Exhaust: Long tubes!!! The hemi heads have excellent flow. We have a dual runner intake manifold stock which the computer adjusts for power. Get those cast manifolds off after you need a gasket and bolt replacement. Use ARP bolts. I can't tell you the loss I feel when I have to do a job again because of bolts. Gaskets I have no opinion on. I haven't had an exhaust leak due to gasket failure. Always bolts. Now Californians I understand your situation with smog etc. Do the SRT manifolds. They are OEM, have heat shields etc and considered mid length. I went with aFe because they put the hiflo cats right behind the header (I like this) the O2 sensors are happy. No extra modifications need.
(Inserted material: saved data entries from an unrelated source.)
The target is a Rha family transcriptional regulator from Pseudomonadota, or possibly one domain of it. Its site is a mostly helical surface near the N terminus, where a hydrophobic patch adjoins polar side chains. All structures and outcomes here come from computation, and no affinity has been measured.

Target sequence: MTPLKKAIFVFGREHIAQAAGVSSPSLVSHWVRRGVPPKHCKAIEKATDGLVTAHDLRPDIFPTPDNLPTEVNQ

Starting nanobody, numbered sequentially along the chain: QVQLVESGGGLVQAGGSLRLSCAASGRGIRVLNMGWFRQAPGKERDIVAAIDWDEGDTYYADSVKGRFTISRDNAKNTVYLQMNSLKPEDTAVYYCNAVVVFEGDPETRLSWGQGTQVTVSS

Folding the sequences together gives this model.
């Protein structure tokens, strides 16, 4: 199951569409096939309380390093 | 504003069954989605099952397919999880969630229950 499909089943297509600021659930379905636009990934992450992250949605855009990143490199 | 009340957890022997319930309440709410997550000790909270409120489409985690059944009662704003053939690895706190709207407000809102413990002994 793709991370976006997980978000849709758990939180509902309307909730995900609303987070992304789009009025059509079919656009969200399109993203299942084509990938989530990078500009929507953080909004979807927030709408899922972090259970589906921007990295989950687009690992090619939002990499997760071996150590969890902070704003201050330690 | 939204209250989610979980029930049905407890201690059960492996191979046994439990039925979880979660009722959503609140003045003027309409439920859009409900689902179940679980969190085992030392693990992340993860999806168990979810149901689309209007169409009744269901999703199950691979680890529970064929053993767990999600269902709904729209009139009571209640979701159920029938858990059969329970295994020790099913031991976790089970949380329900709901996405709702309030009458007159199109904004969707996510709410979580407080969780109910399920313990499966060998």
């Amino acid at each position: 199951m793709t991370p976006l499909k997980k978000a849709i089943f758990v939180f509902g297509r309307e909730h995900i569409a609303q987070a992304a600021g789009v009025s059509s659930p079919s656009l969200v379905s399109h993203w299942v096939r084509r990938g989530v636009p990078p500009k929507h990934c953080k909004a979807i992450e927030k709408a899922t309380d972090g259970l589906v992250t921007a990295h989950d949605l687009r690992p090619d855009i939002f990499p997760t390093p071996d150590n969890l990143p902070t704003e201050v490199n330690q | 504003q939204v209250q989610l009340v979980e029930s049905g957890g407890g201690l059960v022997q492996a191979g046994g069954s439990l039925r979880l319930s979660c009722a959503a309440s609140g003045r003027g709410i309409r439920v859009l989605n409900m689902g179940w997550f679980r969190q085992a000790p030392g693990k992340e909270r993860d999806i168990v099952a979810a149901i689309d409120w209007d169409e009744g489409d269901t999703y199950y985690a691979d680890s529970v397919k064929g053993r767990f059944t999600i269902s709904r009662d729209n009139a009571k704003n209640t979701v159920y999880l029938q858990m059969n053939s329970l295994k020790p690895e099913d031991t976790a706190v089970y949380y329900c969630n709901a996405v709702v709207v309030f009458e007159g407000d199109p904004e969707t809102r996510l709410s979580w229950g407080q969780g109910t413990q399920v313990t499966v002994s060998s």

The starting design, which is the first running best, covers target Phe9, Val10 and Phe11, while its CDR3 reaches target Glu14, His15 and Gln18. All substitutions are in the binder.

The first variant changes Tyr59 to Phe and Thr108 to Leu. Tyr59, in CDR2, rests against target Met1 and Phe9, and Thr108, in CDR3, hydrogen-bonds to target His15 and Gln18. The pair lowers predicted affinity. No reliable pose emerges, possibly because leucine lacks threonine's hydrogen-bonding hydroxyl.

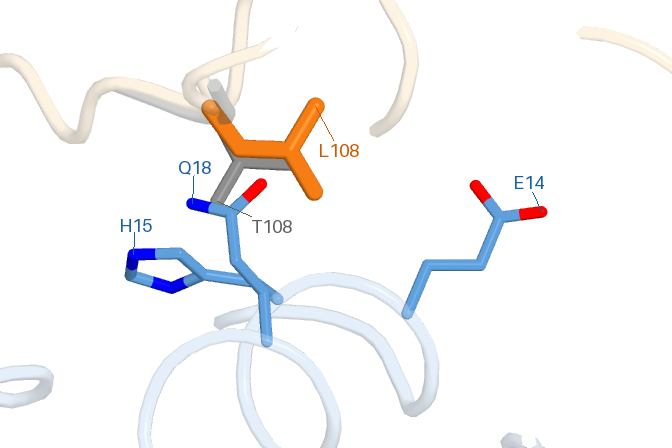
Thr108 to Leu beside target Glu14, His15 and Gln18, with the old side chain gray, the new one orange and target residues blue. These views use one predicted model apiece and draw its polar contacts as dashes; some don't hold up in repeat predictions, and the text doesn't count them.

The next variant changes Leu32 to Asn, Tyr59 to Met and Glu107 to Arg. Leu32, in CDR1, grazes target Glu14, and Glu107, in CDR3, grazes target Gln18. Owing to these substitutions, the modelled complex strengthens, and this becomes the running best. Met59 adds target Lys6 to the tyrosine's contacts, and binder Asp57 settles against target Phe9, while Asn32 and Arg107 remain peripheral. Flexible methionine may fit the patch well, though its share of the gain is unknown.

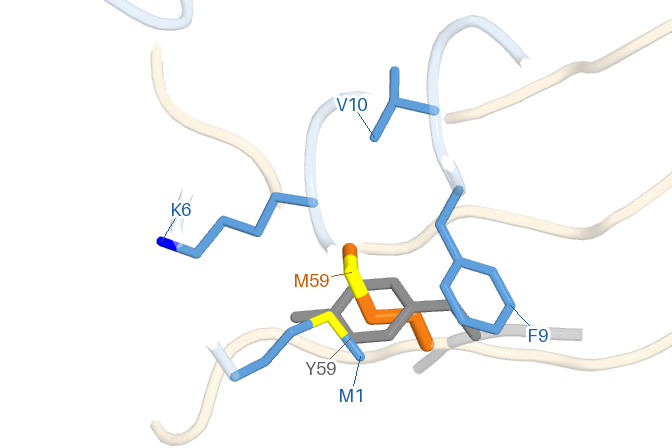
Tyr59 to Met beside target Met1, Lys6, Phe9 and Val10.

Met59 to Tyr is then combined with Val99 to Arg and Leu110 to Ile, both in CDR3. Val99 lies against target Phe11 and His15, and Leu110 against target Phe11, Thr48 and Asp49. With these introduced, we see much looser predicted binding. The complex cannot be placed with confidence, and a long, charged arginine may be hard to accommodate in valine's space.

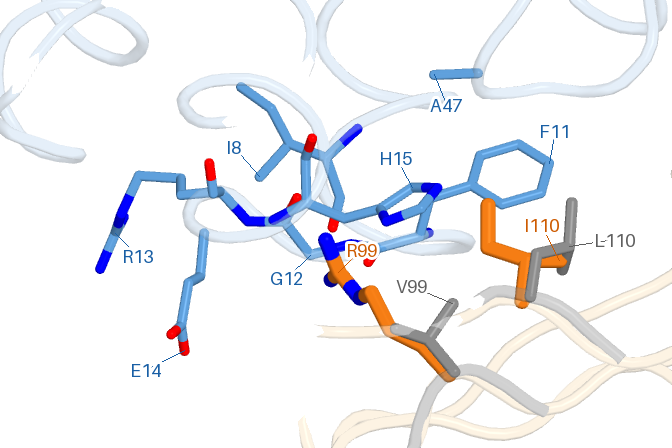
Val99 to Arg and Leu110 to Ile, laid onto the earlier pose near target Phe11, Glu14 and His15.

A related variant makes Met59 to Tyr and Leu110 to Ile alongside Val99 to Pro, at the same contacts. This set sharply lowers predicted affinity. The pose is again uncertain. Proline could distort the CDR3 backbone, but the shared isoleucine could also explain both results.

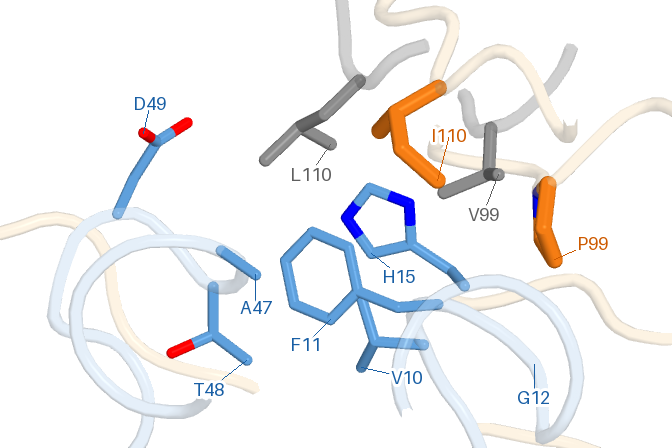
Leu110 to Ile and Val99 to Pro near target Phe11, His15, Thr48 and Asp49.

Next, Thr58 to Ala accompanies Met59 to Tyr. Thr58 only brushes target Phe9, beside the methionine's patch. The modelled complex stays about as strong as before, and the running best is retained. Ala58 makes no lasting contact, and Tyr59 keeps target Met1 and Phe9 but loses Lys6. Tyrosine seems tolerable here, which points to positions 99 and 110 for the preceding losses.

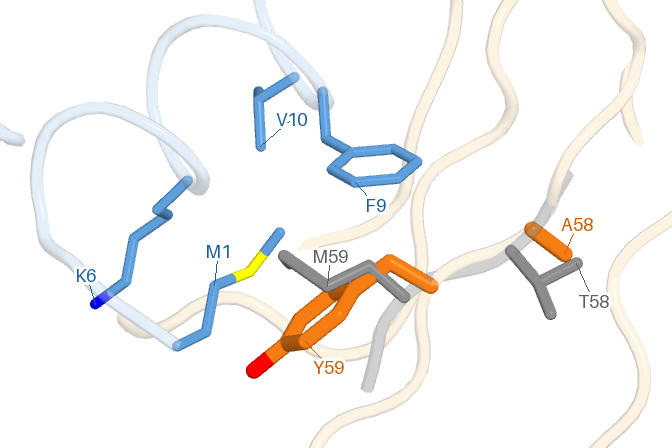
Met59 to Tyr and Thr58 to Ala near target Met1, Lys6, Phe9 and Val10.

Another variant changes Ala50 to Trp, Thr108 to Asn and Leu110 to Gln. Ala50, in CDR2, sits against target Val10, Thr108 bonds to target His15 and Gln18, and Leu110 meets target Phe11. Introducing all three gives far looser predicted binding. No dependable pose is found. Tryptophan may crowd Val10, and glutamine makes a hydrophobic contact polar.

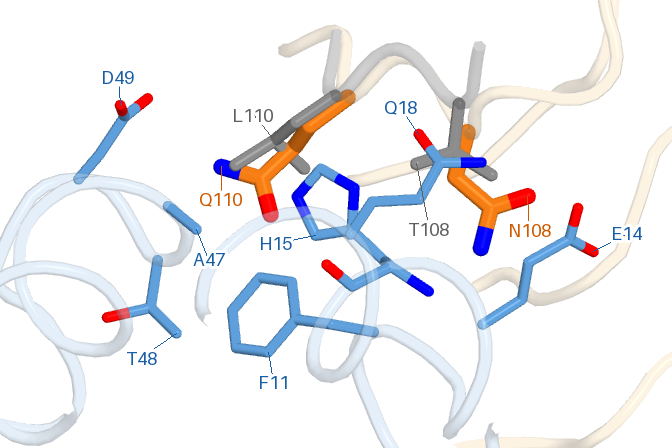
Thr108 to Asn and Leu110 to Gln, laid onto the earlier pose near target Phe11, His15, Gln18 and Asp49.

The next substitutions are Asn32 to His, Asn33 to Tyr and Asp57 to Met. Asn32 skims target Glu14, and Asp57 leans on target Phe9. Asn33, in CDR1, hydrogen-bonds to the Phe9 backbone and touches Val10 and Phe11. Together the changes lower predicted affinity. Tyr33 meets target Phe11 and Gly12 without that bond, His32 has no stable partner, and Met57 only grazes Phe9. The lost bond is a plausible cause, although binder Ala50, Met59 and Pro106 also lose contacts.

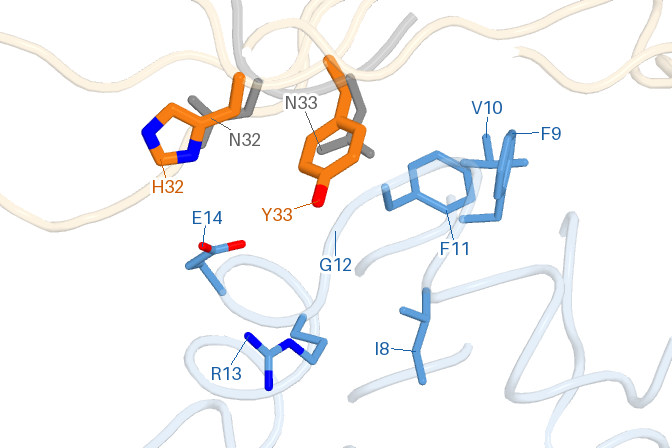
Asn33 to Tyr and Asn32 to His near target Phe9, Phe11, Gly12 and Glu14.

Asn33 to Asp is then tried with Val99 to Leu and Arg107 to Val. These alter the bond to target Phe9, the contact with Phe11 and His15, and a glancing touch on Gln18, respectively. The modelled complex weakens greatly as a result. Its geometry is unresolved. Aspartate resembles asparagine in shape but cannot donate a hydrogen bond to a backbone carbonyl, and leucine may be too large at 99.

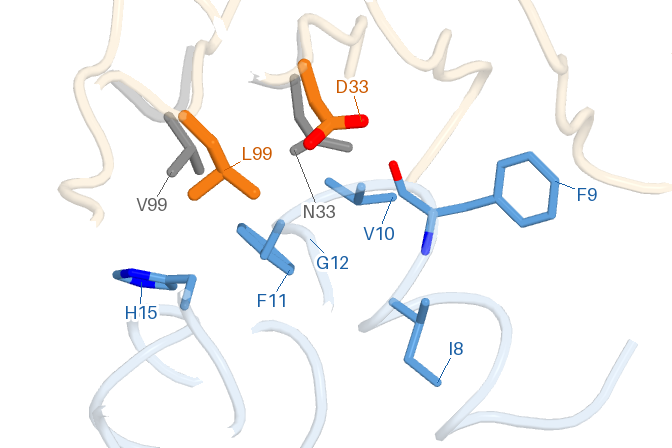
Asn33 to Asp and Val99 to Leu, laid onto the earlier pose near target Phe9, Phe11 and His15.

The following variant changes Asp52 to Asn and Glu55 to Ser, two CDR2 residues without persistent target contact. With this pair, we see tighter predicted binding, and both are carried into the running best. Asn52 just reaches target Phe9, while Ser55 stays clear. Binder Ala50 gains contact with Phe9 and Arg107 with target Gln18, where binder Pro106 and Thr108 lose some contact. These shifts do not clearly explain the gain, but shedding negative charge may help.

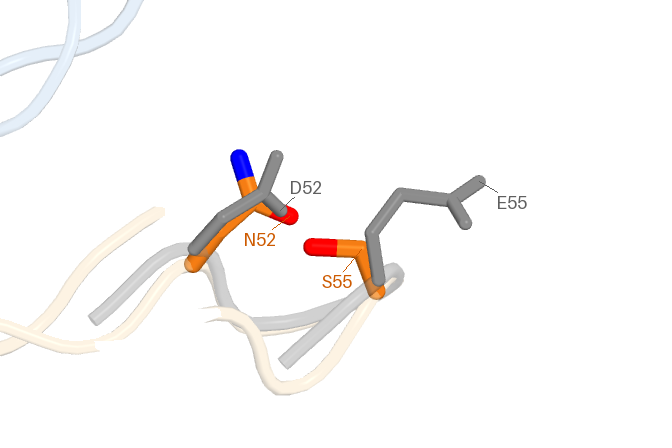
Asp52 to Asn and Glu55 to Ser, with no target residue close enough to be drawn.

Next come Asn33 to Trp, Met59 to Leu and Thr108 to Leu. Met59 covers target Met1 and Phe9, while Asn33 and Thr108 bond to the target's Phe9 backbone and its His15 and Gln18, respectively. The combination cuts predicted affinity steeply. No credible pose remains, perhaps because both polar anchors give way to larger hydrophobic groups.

The 3" y-pipe is sweet flowing into a 3.5" mid-pipe before getting to the muffler. This mod has made the most additional power to date. Either my expectations were lowered driving a lifted truck or they just make that much power. My only gripe is 409 SS. I'd prefer 304 but AZ winters aren't too harsh
Muffler: I did a Carven R noise maker
. I'm sure my neighbors hate me but I don't care. It sounds so badass. Up to you if you want to spend money on additional exhaust modifications.
Once the exhaust is opened up you're ready for intake modifications. Assuming your NA like me and more than likely staying all motor you should decide now what intake manifold you're going to keep. The 6.4 truck manifold is an excellent modification. Reason it makes sense here is because of wasting money on the 5.7 CAI orientation. If you decide on the 6.4 manifold you get injectors, rails etc. You will need to either hack-a-cold air intake like me or buy one. You can choose to do a TB while you're in there but it's not a deal breaker if you save your cash.
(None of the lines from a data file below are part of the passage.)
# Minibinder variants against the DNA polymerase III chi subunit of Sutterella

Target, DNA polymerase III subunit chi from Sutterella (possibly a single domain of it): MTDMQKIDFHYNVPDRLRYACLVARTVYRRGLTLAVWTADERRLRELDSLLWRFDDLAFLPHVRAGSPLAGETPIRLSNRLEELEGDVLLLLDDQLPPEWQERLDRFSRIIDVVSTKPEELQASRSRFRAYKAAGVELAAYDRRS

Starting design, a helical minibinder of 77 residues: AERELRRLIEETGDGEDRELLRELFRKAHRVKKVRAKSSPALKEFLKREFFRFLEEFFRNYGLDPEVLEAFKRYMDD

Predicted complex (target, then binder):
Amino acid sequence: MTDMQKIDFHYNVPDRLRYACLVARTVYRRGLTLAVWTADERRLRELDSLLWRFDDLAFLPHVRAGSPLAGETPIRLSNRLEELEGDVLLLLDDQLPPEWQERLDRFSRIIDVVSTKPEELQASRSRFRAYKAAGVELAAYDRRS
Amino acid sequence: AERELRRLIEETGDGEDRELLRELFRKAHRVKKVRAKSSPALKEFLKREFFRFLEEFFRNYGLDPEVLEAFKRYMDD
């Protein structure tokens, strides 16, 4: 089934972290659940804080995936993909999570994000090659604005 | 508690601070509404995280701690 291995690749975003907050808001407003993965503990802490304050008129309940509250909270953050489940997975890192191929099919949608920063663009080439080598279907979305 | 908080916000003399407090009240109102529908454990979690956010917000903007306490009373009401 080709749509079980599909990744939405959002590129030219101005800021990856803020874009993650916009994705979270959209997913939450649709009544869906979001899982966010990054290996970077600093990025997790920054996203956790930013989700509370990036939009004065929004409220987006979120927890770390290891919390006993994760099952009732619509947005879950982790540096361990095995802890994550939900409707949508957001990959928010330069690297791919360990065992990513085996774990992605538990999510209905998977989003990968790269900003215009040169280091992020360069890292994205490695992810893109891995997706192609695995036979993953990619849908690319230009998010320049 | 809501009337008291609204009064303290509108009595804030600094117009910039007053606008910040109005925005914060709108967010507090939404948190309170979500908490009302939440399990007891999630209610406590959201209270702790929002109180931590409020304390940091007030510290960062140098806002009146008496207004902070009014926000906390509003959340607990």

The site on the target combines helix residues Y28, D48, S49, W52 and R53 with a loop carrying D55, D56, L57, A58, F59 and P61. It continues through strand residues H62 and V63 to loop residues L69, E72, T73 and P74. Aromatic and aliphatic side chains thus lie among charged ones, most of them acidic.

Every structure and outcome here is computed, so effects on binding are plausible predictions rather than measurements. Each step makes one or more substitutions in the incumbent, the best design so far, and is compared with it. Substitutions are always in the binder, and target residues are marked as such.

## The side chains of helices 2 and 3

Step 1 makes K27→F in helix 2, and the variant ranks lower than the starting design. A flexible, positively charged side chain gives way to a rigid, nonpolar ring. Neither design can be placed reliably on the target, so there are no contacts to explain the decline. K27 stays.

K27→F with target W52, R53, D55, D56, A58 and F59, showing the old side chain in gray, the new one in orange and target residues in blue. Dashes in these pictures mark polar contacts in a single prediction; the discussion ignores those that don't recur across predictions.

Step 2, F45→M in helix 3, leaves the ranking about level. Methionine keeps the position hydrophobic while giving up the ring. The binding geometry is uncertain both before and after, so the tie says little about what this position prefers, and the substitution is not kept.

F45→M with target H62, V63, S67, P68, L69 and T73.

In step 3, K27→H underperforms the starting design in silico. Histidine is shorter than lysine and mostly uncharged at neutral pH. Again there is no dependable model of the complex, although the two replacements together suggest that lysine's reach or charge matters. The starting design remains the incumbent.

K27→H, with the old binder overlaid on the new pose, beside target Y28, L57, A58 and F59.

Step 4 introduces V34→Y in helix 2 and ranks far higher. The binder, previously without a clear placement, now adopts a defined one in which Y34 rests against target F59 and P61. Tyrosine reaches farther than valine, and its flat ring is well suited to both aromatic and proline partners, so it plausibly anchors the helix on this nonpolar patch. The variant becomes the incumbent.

Cam would be next. Now this is where it gets tricky so bear with me. I HAVE to be able to pass emissions without that Damm CEL light going off unless commanded. I want a full phase cam upgrade. So what does that mean? It means no cam locker because of piston to valve clearance issues. But with aftermarket pistons and enough valve relief built in, it can be done. I need as minimal chop as possible. I can't leave the guy at the DMV without any possibility of passing. Only Harleys get away with that. This is why that 30hp MMX cam is so appealing. I honestly don't want to do more than the drop in cam till the lifters take a ****. I'm trying to limit my spending by wearing out what I have before the Misses will approve upgrades.
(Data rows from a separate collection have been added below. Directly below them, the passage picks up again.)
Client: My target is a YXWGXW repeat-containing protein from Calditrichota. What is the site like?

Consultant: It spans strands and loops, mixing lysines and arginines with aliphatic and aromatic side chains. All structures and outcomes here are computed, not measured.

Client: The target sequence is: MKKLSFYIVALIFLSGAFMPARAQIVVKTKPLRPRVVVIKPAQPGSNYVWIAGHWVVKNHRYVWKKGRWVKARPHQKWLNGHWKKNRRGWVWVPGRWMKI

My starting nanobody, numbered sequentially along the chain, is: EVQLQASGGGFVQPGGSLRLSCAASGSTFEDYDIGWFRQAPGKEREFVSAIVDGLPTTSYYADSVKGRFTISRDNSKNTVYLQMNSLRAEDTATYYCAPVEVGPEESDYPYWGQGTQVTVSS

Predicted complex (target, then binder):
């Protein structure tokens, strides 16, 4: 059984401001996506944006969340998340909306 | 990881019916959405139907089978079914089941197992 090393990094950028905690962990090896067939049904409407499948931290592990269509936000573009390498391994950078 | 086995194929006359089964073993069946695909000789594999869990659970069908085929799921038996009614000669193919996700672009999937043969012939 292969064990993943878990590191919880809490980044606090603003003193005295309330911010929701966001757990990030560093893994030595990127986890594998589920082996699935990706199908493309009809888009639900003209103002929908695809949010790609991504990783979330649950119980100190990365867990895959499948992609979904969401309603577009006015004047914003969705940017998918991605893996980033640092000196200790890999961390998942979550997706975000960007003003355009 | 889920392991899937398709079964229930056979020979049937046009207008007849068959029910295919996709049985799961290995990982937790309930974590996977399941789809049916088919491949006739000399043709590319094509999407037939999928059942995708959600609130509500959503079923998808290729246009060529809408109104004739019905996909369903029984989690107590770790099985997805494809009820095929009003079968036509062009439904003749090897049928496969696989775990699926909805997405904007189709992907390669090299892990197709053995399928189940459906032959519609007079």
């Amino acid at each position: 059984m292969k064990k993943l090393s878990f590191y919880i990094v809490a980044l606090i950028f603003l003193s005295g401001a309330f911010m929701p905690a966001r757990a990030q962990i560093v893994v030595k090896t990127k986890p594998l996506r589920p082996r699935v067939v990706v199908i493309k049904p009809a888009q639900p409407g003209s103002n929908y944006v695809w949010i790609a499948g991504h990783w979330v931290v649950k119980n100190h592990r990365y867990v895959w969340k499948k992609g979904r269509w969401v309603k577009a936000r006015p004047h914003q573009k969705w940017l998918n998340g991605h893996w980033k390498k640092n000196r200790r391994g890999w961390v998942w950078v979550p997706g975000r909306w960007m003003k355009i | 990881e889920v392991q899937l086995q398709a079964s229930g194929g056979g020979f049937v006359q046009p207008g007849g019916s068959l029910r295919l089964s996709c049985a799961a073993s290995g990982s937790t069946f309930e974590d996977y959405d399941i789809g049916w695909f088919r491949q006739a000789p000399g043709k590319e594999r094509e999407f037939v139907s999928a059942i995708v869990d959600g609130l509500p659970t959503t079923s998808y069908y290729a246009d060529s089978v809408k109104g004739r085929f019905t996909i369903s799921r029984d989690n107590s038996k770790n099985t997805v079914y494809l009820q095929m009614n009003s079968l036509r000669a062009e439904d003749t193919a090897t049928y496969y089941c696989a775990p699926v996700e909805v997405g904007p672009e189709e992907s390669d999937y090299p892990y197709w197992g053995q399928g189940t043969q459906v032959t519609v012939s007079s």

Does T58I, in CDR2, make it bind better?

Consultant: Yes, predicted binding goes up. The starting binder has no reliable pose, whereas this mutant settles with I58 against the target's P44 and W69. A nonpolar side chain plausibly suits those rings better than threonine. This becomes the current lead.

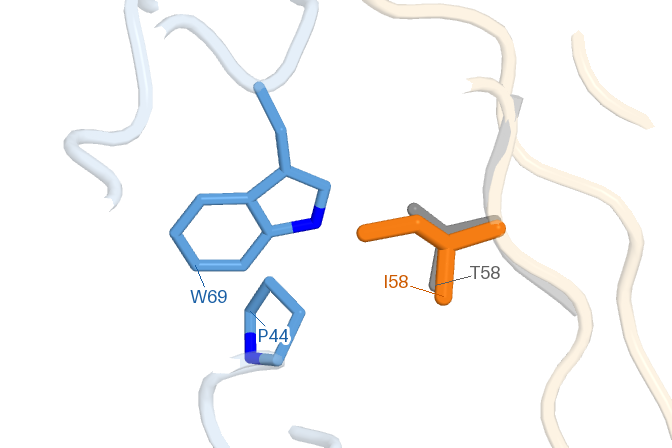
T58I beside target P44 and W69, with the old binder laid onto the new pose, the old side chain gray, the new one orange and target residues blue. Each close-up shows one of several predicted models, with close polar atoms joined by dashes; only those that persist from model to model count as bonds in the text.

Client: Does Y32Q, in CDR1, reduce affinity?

Now back to the TB. I was more motivated to get it to work versus anything else. As long as it didn't lose power it was staying on the truck. That's what I told myself anyway. Plus just having hellcat parts that actually work on Ram is cool.
But yeah to answer the question for the drag racers you can definitely spend 400 in tires or suspension that would make a hell of a lot more ET difference than this mod. This is a daily driver don't floor it every where but get much better throttle response modification.